** TASK STATEMENT **
For the data below, give again exactly the lines from the one containing "Heavy-chain residues are" through the one containing "The site takes", both ends included, and no others.
--- DATA PROVIDED Enclosed Below ---
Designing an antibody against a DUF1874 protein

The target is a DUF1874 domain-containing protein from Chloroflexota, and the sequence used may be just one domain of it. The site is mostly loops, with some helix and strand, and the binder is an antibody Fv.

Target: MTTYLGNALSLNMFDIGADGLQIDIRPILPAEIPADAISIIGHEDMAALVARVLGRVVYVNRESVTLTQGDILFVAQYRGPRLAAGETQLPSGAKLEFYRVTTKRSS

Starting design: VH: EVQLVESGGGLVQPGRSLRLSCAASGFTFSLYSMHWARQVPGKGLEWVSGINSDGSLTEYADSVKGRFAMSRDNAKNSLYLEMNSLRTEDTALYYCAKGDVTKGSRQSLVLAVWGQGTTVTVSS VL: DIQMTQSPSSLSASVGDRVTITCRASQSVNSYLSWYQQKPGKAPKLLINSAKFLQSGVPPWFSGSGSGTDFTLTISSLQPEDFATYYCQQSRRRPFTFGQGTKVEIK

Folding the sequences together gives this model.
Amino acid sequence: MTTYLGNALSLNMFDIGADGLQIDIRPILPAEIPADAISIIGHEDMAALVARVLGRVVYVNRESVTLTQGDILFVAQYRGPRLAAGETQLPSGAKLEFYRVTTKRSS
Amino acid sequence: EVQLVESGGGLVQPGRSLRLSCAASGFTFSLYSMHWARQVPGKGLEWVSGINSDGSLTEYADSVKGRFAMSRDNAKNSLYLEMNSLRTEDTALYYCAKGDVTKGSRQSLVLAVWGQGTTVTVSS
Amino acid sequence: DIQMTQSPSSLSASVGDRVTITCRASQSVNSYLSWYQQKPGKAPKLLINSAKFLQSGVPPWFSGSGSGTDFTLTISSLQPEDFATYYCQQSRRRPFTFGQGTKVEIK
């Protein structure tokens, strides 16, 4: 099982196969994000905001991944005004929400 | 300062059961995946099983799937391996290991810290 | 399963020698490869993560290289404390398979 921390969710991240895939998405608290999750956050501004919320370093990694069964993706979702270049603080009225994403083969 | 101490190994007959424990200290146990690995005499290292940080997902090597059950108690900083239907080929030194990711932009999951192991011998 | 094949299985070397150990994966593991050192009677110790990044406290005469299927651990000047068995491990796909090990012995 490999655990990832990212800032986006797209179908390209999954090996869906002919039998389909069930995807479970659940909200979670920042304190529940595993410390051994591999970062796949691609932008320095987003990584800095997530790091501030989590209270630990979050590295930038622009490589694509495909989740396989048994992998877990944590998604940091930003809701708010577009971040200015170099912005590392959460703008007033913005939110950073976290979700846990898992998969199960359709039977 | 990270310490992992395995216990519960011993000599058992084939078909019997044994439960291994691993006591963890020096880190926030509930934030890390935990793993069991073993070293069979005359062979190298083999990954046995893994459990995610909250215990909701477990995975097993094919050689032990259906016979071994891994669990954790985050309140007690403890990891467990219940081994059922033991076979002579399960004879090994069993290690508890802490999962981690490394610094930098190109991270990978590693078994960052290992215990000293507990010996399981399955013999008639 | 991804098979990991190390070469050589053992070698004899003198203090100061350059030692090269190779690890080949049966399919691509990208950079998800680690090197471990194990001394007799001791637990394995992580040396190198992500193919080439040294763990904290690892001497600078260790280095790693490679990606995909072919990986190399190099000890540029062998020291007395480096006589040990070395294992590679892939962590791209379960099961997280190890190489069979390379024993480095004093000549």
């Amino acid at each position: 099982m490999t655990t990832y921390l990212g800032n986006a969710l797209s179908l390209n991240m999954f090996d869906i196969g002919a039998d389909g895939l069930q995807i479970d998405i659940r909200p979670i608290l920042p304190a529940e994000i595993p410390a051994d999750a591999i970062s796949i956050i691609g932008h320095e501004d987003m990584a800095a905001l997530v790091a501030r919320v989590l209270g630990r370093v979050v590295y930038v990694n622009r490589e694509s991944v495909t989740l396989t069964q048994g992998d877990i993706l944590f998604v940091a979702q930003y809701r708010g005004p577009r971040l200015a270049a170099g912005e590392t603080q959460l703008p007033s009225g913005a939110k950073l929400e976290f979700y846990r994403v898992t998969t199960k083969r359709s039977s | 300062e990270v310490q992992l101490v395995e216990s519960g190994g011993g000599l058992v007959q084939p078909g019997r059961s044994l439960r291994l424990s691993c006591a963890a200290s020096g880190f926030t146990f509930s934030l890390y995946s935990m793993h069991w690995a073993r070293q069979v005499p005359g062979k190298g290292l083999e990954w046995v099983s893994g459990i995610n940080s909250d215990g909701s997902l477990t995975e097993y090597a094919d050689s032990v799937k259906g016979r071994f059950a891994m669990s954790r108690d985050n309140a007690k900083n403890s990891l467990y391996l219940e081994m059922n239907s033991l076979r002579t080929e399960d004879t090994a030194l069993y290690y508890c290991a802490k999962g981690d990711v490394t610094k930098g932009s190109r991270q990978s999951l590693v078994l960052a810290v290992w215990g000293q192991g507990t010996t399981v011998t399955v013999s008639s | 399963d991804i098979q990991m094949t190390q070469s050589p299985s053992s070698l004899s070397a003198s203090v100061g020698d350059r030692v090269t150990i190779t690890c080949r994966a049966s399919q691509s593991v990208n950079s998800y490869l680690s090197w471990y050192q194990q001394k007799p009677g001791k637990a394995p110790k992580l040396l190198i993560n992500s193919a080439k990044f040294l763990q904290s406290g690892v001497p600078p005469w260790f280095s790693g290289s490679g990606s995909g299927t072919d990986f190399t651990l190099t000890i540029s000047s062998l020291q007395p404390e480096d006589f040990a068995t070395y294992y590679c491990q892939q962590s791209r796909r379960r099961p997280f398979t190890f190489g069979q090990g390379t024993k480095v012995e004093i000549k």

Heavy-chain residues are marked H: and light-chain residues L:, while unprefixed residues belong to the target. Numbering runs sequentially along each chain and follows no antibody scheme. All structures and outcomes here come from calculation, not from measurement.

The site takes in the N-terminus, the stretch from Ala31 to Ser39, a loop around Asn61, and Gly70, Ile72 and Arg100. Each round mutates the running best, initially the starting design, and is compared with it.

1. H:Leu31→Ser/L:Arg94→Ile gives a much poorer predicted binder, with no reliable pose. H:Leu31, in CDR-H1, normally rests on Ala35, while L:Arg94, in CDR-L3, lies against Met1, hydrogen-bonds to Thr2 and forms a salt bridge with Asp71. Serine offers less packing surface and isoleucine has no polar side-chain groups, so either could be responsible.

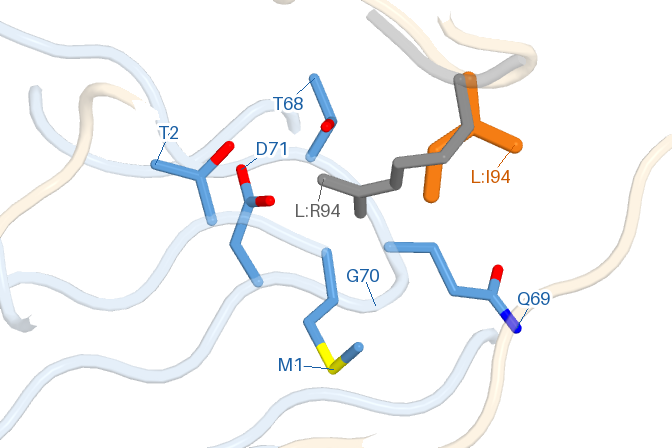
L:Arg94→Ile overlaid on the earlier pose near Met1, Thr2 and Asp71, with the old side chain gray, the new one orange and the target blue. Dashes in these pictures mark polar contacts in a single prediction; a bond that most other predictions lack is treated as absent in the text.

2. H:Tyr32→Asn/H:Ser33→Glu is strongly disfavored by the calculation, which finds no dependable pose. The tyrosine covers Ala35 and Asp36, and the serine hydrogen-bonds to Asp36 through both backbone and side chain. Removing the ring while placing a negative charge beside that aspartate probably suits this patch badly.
--- End of Enclosed DATA PROVIDED ---
** COMPLETED TASK **
Heavy-chain residues are marked H: and light-chain residues L:, while unprefixed residues belong to the target. Numbering runs sequentially along each chain and follows no antibody scheme. All structures and outcomes here come from calculation, not from measurement.

The site takes in the N-terminus, the stretch from Ala31 to Ser39, a loop around Asn61, and Gly70, Ile72 and Arg100. Each round mutates the running best, initially the starting design, and is compared with it.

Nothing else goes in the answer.